The formula: =VLOOKUP(lookup value, table array, column number, [range lookup])
The formula with variables from our example below: =VLOOKUP(C2,Sheet2!A:B,2,FALSE)
In this formula, there are several variables. The following is true when you want to combine information in Sheet 1 and Sheet 2 onto Sheet 1.
- Lookup Value: This is the identical value you have in both spreadsheets. Choose the first value in your first spreadsheet. In the example that follows, this means the first email address on the list, or cell 2 (C2).
- Table Array: The range of columns on Sheet 2 you’re going to pull your data from, including the column of data identical to your lookup value (in our example, email addresses) in Sheet 1 as well as the column of data you’re trying to copy to Sheet 1. In our example, this is “Sheet2!A:B.” “A” means Column A in Sheet 2, which is the column in Sheet 2 where the data identical to our lookup value (email) in Sheet 1 is listed. The “B” means Column B, which contains the information that’s only available in Sheet 2 that you want to translate to Sheet 1.

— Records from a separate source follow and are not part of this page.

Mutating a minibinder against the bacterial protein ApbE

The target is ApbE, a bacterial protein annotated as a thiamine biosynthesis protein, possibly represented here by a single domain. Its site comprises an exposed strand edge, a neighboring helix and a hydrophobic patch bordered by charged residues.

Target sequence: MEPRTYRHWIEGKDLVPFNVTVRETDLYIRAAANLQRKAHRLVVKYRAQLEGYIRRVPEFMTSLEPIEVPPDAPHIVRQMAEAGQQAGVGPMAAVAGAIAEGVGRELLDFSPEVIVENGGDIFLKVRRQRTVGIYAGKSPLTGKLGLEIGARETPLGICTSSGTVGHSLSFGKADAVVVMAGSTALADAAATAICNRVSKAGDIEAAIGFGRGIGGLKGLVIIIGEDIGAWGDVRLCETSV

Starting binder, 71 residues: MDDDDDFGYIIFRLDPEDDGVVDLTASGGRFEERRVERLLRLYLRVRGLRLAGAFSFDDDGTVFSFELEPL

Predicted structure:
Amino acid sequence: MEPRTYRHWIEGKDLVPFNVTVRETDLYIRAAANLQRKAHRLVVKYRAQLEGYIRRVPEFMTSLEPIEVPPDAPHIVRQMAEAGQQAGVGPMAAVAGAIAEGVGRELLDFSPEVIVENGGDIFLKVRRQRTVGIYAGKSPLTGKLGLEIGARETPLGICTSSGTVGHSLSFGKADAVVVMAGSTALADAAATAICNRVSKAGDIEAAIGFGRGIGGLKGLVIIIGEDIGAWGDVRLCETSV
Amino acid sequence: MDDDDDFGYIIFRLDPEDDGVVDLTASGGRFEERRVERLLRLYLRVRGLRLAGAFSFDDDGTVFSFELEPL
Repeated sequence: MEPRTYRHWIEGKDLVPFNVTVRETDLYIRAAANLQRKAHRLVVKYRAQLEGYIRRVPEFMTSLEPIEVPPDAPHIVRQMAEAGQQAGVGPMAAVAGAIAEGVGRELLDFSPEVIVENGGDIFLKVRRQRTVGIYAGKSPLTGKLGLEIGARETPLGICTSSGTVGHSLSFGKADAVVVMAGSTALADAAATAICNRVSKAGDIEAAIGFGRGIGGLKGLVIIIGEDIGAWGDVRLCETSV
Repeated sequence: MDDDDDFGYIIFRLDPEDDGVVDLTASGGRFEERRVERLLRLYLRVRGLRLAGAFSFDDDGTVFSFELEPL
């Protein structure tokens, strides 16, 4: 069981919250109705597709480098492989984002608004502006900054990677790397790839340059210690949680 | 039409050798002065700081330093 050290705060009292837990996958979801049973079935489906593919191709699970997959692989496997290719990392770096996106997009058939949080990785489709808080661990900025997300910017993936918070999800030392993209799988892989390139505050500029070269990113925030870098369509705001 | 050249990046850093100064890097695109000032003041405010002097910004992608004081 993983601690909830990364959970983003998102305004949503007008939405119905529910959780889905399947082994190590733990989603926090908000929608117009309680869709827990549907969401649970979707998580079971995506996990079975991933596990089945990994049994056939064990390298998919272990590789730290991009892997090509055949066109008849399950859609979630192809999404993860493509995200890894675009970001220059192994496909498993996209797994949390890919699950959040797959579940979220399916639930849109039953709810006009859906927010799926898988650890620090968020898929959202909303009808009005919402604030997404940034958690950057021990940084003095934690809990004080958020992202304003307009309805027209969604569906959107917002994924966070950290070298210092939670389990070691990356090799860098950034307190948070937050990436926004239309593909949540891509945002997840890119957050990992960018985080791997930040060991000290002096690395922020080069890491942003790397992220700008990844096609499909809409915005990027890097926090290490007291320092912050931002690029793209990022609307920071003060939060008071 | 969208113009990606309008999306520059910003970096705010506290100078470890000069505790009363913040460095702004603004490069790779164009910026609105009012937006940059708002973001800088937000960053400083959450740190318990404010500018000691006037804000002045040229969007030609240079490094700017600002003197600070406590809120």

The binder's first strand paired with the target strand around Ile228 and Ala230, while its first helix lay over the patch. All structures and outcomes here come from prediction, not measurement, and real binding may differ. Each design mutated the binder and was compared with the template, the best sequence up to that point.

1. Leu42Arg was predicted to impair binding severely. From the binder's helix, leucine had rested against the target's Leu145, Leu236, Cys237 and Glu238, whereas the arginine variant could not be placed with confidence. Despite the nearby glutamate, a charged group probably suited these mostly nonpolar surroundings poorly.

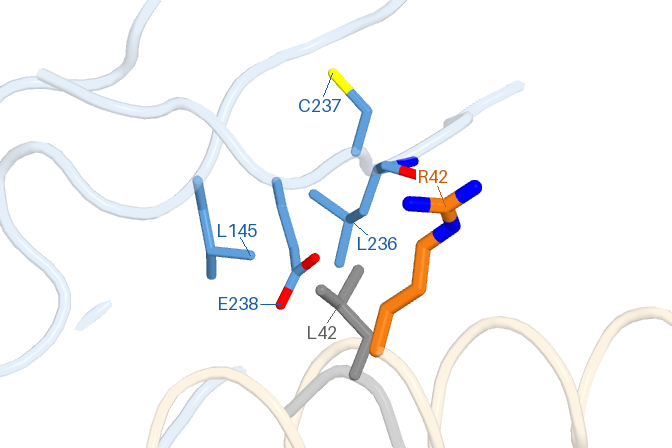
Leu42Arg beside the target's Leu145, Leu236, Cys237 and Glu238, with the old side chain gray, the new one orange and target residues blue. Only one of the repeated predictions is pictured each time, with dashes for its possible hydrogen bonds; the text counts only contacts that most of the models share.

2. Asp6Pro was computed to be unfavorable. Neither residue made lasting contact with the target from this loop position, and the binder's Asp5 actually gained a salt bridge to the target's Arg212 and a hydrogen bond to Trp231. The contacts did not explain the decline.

- Column Number: If the table array (the range of columns you just indicated) this tells Excel which column the new data you want to copy to Sheet 1 is located in. In our example, this would be the column that “House” is located in. “House” is the second column in our range of columns (table array), so our column number is 2. [Note: Your range can be more than two columns. For example, if there are three columns on Sheet 2 — Email, Age, and House — and you still want to bring House onto Sheet 1, you can still use a VLOOKUP. You just need to change the “2” to a “3” so it pulls back the value in the third column: =VLOOKUP(C2:Sheet2!A:C,3,false).]
- Range Lookup: Use FALSE to ensure you pull in only exact value matches.
In the example below, Sheet 1 and Sheet 2 contain lists describing different information about the same people, and the common thread between the two is their email addresses. Let’s say we want to combine both datasets so that all the house information from Sheet 2 translates over to Sheet 1.
So when we type in the formula =VLOOKUP(C2,Sheet2!A:B,2,FALSE), we bring all the house data into Sheet 1.
Keep in mind that VLOOKUP will only pull back values from the second sheet that are to the right of the column containing your identical data. This can lead to some limitations, which is why some people prefer to use the INDEX and MATCH functions instead.